The bottom line here is, in my opinion, the following.  The requirements
and design considerations for the air interface are essentially the same
whether it's meant to bridge IP-in-PPP, IP-in-ethernet, IP-in-PPPoE.  The
fundamental design problem in all cases is the following: design an air
interface to efficiently convey IP traffic encapsulated in a thin protocol.
While there are differences in the detailed handling for each
encapsulation, e.g., for the extraction of IP layer QoS markings for use by
the radio resource scheduler, none of them are significant enough at this
point to either rule out or to mandate the use of any particular
encapsulation.

Marc

------- start of forwarded message (RFC 934 encapsulation) -------
From: "Mcginniss, Dave S [GMG]" <david.s.mcginniss@mail.sprint.com>
To: "Marc Goldburg" <marcg@arraycomm.com>
Cc: "Branislav Meandzija" <bran@arraycomm.com>,
   <stds-80220-requirements@ieee.org>
Subject: RE: stds-80220-requirements: 802.1q/p
Date: Fri, 21 Nov 2003 16:27:29 -0600

I am assuming PPPOE

5) Analysis of PPPoE overhead 


   From the PPPoE Informational RFC document, we see that: 


      The Maximum-Receive-Unit (MRU) option MUST NOT be negotiated to a 
      larger size than 1492. Since Ethernet has a maximum payload size 
      of 1500 octets, the PPPoE header is 6 octets and the PPP Protocol
ID 
      is octets, the PPP MTU MUST NOT be greater than 1492. 

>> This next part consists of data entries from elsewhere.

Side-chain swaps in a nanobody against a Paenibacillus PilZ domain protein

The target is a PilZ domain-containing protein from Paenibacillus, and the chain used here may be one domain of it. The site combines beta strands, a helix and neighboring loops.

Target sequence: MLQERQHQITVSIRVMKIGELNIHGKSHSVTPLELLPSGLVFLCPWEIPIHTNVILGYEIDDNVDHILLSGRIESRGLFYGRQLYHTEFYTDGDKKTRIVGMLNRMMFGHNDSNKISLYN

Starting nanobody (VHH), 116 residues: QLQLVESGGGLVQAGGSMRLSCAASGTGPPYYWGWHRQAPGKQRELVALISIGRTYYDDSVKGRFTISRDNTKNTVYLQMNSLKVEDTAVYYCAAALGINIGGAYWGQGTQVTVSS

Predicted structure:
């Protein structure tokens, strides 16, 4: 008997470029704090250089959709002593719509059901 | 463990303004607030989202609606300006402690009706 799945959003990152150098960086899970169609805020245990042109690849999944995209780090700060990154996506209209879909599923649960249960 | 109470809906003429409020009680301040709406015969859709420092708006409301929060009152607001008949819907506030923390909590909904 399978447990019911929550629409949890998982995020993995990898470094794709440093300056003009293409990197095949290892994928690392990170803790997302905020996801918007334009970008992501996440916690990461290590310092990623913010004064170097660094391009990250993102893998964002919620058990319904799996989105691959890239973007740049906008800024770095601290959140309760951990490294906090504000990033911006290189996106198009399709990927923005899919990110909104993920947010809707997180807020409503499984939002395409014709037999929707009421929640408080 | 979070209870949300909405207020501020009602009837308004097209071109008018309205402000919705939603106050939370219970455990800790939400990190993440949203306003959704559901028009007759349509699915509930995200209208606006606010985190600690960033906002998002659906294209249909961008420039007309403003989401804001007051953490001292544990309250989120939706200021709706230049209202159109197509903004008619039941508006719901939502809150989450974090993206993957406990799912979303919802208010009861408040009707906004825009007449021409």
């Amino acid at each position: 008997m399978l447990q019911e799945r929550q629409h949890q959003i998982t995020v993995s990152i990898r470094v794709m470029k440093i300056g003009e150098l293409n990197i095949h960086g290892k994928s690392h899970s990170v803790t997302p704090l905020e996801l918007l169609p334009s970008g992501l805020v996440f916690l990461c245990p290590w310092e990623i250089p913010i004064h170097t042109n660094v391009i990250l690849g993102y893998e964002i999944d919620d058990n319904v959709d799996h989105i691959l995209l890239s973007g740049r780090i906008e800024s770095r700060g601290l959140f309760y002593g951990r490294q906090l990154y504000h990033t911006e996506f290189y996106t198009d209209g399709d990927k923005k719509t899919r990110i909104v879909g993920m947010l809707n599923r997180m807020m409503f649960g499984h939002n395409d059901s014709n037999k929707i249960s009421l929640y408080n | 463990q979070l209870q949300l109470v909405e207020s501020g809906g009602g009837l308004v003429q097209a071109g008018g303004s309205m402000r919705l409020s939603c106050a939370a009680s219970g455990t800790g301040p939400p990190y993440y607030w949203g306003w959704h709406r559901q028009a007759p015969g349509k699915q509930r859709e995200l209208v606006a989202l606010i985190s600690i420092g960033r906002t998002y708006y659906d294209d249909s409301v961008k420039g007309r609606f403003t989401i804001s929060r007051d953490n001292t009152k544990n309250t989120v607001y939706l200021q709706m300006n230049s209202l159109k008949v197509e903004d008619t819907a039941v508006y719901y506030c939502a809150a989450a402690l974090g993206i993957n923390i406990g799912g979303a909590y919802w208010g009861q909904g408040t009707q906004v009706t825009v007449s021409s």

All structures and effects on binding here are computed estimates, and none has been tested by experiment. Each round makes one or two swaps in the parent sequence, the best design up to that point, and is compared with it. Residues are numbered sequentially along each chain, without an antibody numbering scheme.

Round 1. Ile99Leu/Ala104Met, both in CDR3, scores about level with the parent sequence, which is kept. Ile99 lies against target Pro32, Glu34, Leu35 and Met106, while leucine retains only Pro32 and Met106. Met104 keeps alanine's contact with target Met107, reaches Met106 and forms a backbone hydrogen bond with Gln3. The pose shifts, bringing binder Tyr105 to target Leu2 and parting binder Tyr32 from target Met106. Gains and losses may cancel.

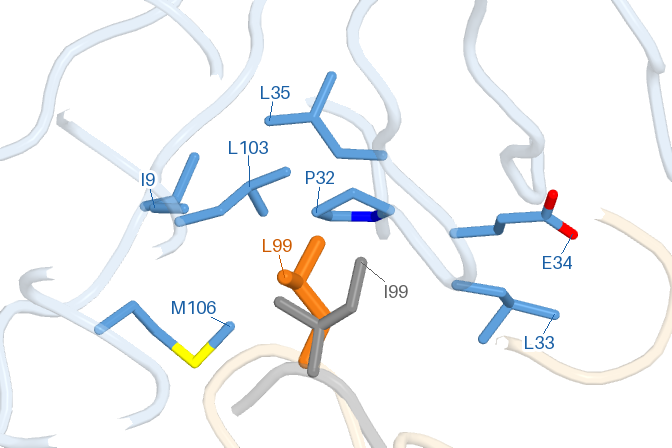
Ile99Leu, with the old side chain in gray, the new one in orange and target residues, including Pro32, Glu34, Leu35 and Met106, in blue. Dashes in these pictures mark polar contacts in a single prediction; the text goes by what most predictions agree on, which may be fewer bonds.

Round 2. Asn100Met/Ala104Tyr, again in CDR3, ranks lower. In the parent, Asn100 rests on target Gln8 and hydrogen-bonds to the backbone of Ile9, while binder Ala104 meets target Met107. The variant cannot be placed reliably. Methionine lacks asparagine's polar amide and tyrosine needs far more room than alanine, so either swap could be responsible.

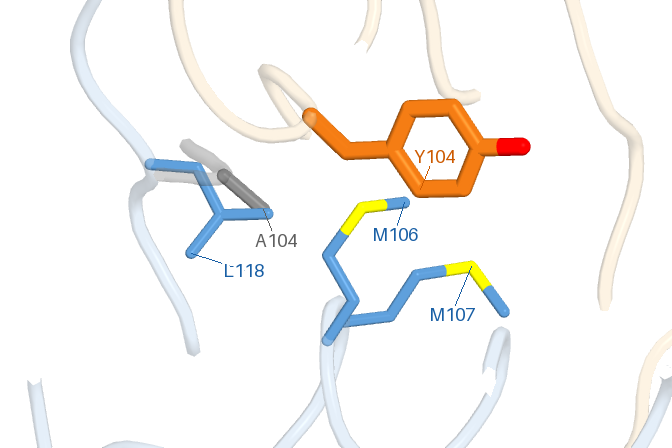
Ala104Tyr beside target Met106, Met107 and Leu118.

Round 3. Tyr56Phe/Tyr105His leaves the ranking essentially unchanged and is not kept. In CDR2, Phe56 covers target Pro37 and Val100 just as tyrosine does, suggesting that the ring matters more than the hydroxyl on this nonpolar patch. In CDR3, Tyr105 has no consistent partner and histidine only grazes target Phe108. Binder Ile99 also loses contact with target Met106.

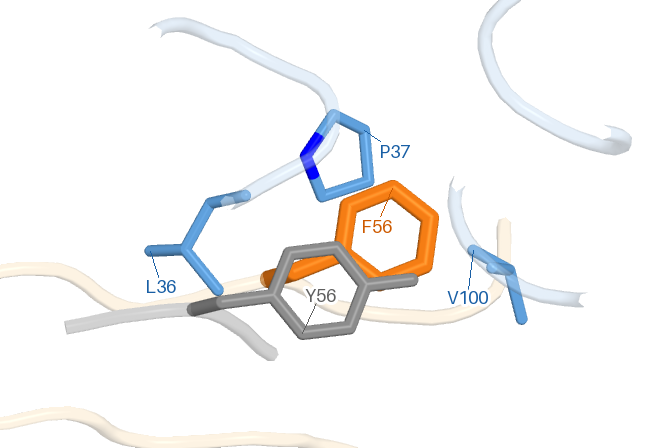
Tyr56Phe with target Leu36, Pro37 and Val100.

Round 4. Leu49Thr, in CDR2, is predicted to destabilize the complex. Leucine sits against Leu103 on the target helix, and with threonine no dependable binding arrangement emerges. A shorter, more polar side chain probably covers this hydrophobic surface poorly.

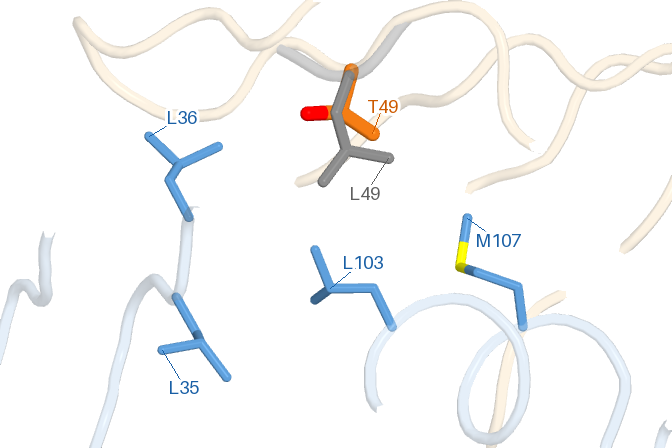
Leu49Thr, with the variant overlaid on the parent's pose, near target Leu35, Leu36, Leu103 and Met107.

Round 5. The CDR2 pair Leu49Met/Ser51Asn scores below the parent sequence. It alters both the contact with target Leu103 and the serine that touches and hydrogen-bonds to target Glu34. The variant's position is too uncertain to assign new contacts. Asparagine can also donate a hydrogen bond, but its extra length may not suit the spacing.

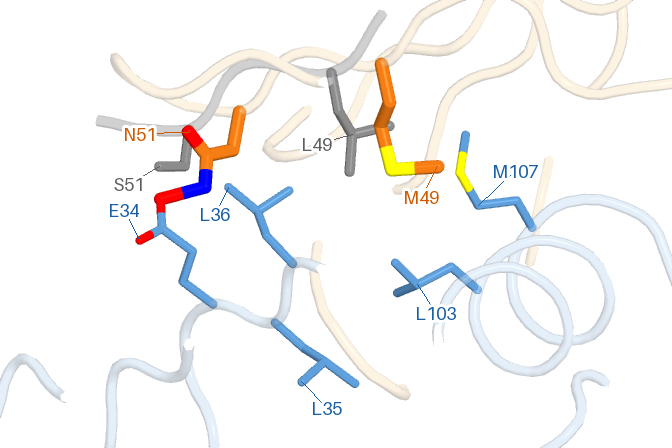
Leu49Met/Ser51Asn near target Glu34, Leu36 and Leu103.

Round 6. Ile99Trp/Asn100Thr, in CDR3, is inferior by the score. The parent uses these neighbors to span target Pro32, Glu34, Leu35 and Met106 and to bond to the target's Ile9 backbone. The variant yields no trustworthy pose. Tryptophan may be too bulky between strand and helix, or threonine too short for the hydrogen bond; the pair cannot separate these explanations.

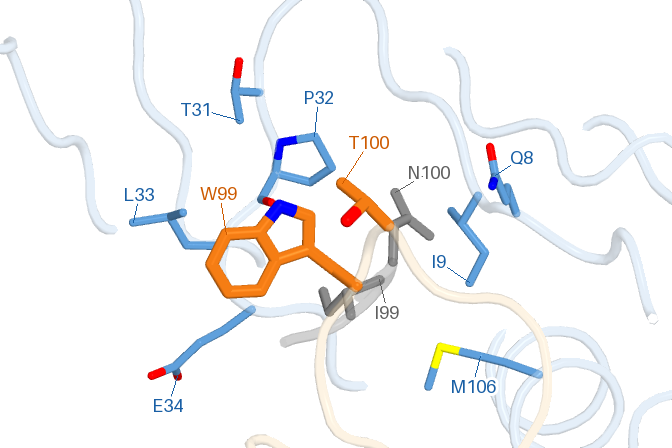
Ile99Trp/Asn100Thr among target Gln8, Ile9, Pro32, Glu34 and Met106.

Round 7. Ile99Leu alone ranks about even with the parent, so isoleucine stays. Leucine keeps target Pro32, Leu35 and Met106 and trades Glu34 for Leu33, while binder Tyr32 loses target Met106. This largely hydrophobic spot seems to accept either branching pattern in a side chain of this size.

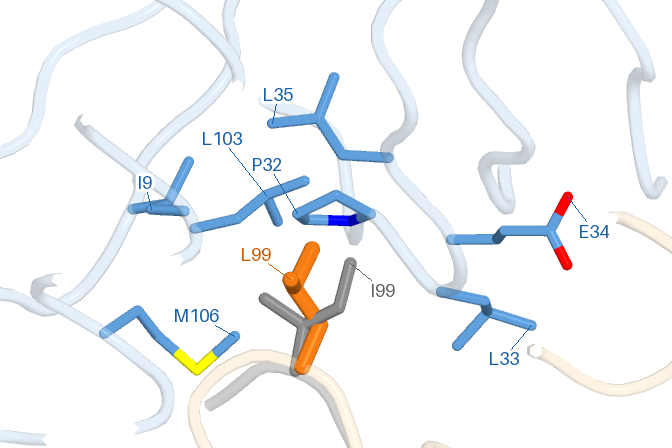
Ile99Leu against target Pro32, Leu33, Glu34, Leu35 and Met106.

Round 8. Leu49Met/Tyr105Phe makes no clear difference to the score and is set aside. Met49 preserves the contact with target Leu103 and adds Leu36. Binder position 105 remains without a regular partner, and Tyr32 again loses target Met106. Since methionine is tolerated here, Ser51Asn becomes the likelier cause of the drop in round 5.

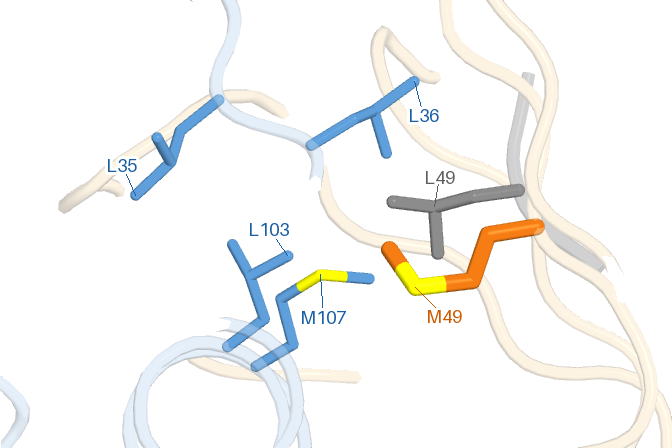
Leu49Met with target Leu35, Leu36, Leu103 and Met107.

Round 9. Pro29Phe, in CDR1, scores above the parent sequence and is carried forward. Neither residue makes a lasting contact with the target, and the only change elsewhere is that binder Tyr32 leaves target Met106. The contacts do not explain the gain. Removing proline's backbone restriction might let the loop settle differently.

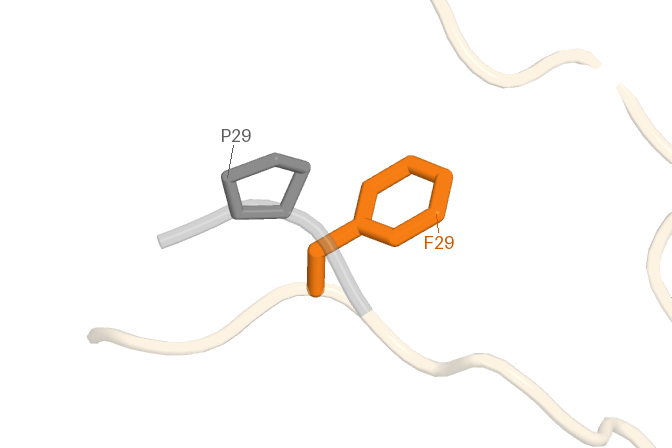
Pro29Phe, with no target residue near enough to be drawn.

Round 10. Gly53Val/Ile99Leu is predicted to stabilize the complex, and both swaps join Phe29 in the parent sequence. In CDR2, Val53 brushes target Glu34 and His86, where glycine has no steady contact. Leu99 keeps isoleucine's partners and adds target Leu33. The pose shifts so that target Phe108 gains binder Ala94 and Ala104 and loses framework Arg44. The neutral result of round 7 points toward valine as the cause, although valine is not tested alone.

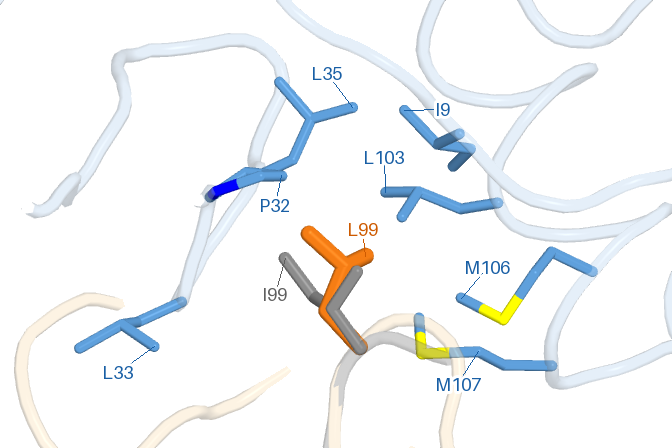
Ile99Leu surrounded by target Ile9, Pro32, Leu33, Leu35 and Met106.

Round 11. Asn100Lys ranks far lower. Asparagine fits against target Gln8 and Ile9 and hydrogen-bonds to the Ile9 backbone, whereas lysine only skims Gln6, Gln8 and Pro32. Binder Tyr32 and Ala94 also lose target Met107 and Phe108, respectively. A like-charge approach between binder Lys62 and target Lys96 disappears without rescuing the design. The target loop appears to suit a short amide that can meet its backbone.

   This means that PPPoE imposes an overhead of 8 bytes for every 1500 
   bytes of data for as long as the negotiated MTU is 1492 bytes. 8 over

   1500 is thus .53% over overhead on packets that fill up the complete 
   ethernet payload capacity. But if the PPP MTU is negotiated to be 
   smaller, in order to improve the performance of VoIP or real-time 
   gaming applications for example, the overhead becomes drastically
more 
   apparent on smaller packets. For example, the MTU on dial-up modems 
   is usually as small as 256 bytes. With a 256 bytes MTU, PPPoE would 
   thus present an overhead of 3.125%. This number may not be small, but

   this means that a voice packet, would incur a total rountrip delay 
   that is over 6.25% higher than it would be without the overhead of 
   PPPoE. 



David S. McGinniss
Sprint Broadband Wireless Group
Principal Engineer II 
(630) 926-3184
david.s.mcginniss@mail.sprint.com
 
 

- -----Original Message-----
From: Marc Goldburg [mailto:marcg@arraycomm.com] 
Sent: Thursday, November 20, 2003 21:18
To: Mcginniss, Dave S [GMG]
Cc: Branislav Meandzija; stds-80220-requirements@ieee.org
Subject: RE: stds-80220-requirements: 802.1q/p


On Thu, Nov 20, Mcginniss, Dave S [GMG] writes ...

Dave> PPP also increases overhead.

Dave,

Relative to ethernet, I don't believe that this is correct.  PPP adds 2
bytes of overhead to an IP packet.  Standard ethernet adds 14 bytes
(802.3
adds 17), and 802.1Q adds an additional 4 bytes.